§ WHAT THE TASK REQUIRES:
Print, exactly as written, every line from the first line of the records below through the line containing "Here is the", and nothing further.

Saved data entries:

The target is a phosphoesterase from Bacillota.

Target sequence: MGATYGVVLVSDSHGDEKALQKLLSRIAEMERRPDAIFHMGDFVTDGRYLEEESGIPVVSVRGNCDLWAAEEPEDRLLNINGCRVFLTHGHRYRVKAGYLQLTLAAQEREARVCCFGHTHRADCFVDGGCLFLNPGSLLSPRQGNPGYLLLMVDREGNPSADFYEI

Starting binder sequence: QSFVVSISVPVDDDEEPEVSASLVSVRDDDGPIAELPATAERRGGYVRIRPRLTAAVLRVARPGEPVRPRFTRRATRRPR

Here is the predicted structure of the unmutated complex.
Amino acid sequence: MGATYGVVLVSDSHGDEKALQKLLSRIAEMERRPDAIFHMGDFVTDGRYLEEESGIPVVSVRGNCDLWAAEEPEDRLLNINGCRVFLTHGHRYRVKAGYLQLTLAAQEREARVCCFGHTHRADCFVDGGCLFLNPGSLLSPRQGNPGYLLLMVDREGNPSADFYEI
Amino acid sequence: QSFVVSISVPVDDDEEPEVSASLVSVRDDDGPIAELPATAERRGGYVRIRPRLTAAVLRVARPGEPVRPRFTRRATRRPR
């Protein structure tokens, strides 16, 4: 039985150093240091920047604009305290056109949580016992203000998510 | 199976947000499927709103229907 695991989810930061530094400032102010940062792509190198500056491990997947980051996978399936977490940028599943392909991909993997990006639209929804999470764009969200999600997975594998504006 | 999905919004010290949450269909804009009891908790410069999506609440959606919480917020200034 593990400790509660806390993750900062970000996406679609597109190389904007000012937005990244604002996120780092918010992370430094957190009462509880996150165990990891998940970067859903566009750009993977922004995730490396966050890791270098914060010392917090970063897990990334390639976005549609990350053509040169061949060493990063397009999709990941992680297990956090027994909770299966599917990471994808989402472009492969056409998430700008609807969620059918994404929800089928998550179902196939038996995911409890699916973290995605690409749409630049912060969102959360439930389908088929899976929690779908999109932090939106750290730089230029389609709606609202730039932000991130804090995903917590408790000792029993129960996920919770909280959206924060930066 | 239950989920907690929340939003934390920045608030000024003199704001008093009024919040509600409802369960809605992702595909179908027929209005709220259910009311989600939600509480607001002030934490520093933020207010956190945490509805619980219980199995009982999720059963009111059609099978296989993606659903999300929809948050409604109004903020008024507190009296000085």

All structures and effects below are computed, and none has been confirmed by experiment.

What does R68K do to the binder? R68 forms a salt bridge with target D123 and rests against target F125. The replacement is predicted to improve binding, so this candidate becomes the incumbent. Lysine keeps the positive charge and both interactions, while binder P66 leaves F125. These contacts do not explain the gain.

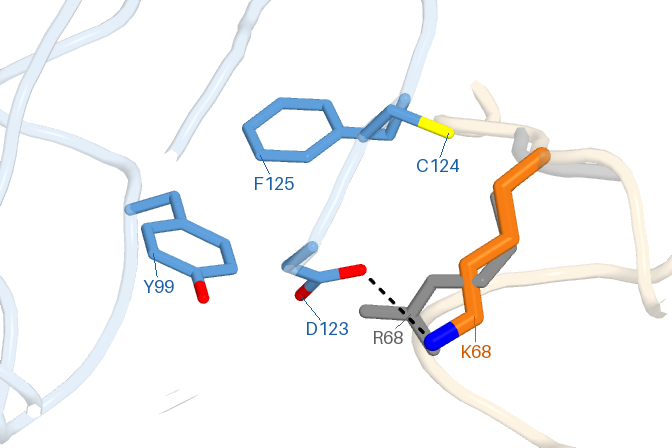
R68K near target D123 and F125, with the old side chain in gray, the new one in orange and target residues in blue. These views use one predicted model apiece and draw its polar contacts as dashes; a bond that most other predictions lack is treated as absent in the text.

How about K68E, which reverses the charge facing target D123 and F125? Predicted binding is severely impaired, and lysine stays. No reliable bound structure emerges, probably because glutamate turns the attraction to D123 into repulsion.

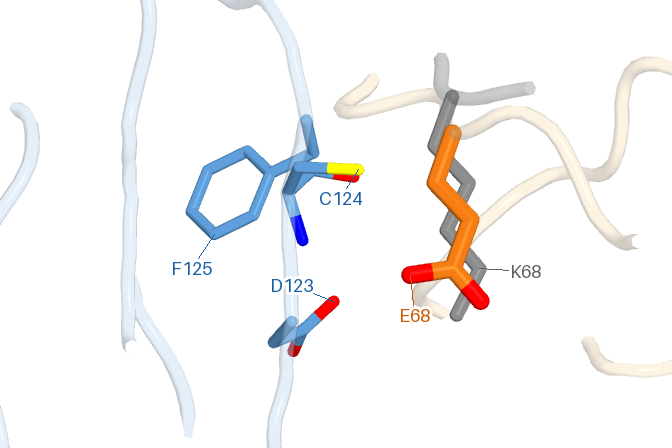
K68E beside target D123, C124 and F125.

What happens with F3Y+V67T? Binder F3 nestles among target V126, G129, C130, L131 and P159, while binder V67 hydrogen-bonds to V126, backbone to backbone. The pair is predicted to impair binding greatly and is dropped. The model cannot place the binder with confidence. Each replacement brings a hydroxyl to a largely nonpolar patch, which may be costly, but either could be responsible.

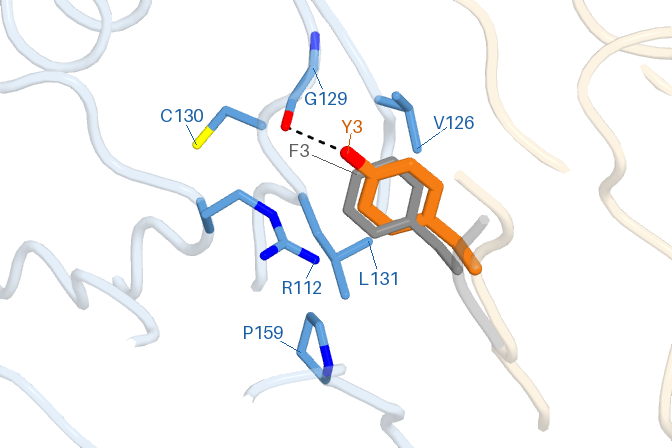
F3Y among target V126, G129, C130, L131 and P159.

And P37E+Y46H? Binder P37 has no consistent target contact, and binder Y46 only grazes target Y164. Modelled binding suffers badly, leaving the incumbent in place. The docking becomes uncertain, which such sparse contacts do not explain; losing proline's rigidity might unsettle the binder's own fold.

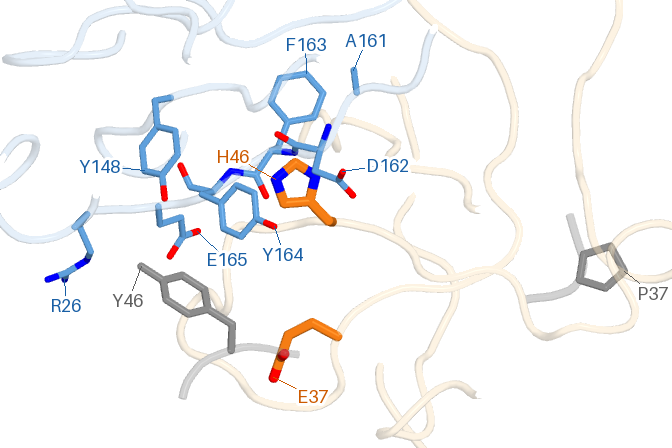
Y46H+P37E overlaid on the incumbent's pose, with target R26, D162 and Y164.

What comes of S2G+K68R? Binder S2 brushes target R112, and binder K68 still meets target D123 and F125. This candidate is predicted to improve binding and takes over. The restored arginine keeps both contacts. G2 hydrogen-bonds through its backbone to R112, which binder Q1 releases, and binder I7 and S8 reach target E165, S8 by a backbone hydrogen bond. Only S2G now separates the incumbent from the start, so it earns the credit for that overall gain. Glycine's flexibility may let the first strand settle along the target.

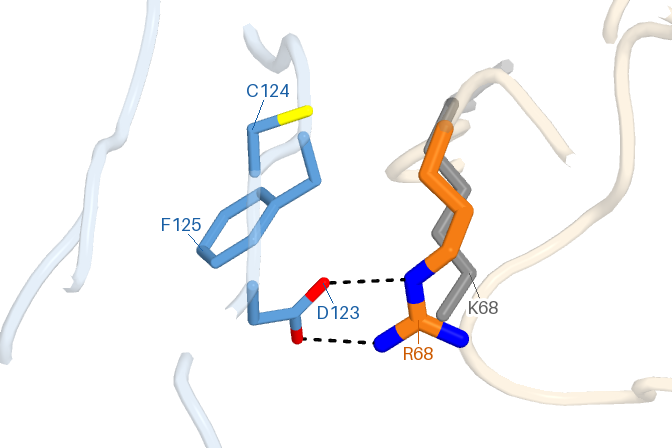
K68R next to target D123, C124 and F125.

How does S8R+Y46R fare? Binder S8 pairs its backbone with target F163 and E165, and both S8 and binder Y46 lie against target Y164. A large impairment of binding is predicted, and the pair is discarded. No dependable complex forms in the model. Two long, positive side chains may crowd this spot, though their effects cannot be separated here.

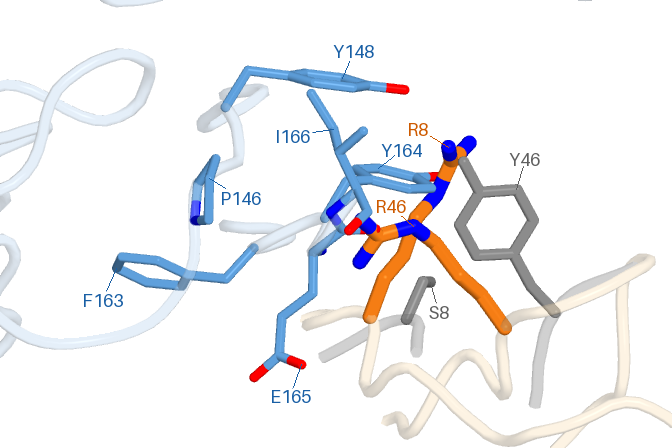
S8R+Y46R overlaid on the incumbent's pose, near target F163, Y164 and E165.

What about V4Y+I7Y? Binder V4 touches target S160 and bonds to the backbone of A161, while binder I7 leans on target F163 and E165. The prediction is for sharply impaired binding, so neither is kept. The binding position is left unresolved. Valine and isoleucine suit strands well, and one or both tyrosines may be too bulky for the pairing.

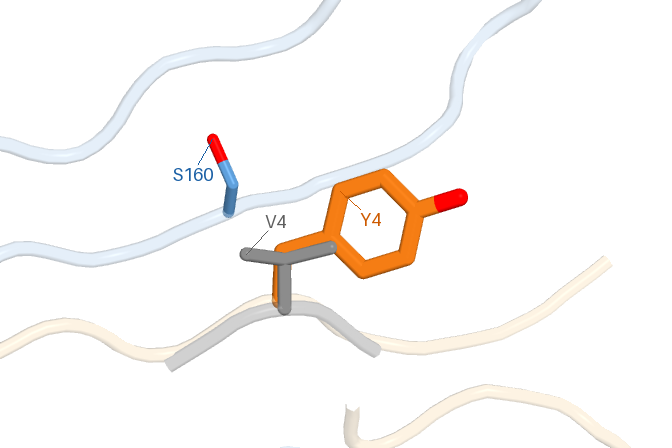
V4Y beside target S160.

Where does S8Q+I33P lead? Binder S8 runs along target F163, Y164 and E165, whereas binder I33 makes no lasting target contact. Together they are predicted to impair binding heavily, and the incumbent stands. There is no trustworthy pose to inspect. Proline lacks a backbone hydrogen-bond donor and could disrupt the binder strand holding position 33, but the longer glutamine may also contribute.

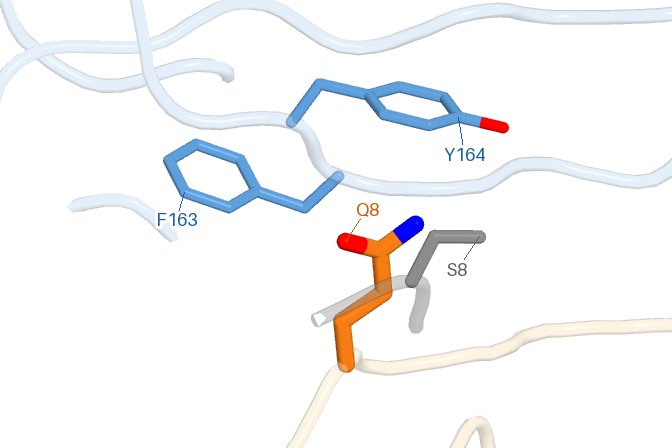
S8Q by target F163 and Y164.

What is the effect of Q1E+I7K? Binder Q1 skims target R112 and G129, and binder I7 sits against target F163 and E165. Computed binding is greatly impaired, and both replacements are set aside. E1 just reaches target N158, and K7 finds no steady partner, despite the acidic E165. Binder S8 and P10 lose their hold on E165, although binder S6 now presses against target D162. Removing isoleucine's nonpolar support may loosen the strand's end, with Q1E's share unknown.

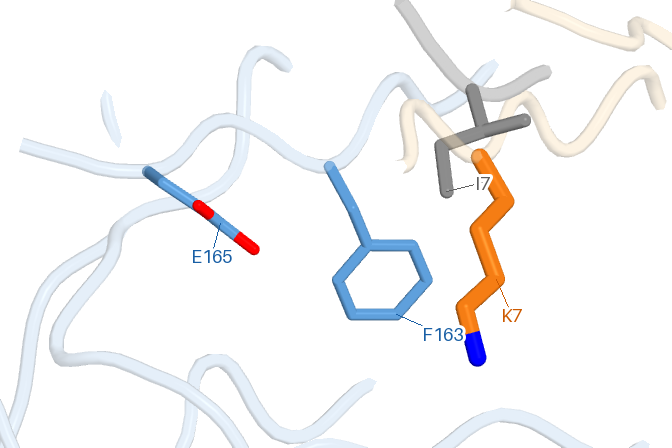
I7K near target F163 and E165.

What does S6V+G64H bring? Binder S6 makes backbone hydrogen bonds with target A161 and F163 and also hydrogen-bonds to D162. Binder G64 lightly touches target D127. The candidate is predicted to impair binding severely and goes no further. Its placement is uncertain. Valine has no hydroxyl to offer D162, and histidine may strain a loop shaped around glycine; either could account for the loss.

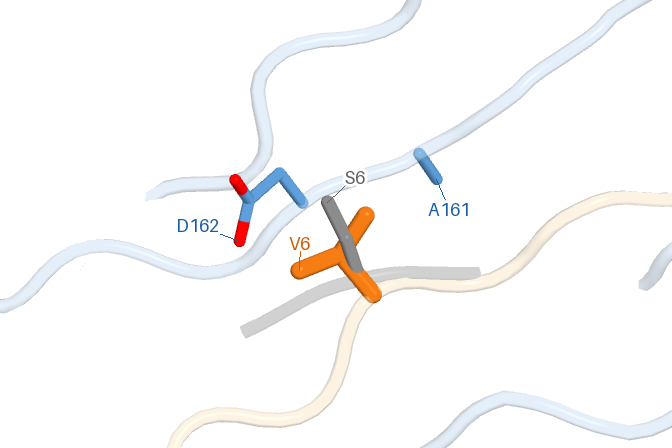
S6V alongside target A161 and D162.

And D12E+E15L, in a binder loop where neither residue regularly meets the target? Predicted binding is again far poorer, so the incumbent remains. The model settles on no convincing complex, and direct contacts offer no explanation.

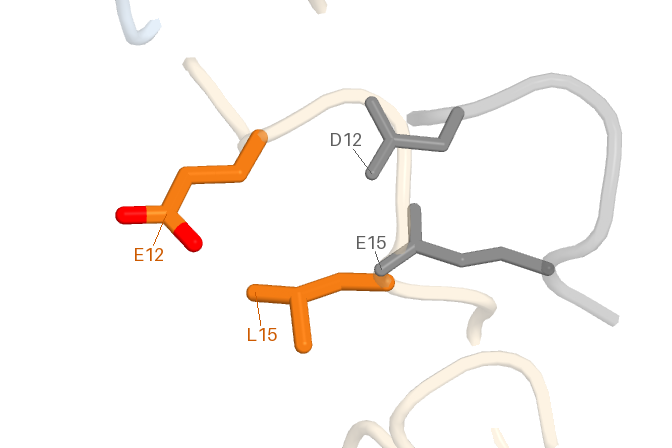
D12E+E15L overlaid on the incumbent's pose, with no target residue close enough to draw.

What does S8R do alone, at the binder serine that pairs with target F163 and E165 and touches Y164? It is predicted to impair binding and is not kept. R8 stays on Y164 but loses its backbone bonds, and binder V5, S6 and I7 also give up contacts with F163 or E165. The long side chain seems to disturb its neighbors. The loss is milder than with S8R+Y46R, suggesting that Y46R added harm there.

§ RESPONSE TO THE TASK:
The target is a phosphoesterase from Bacillota.

Target sequence: MGATYGVVLVSDSHGDEKALQKLLSRIAEMERRPDAIFHMGDFVTDGRYLEEESGIPVVSVRGNCDLWAAEEPEDRLLNINGCRVFLTHGHRYRVKAGYLQLTLAAQEREARVCCFGHTHRADCFVDGGCLFLNPGSLLSPRQGNPGYLLLMVDREGNPSADFYEI

Starting binder sequence: QSFVVSISVPVDDDEEPEVSASLVSVRDDDGPIAELPATAERRGGYVRIRPRLTAAVLRVARPGEPVRPRFTRRATRRPR

Here is the predicted structure of the unmutated complex.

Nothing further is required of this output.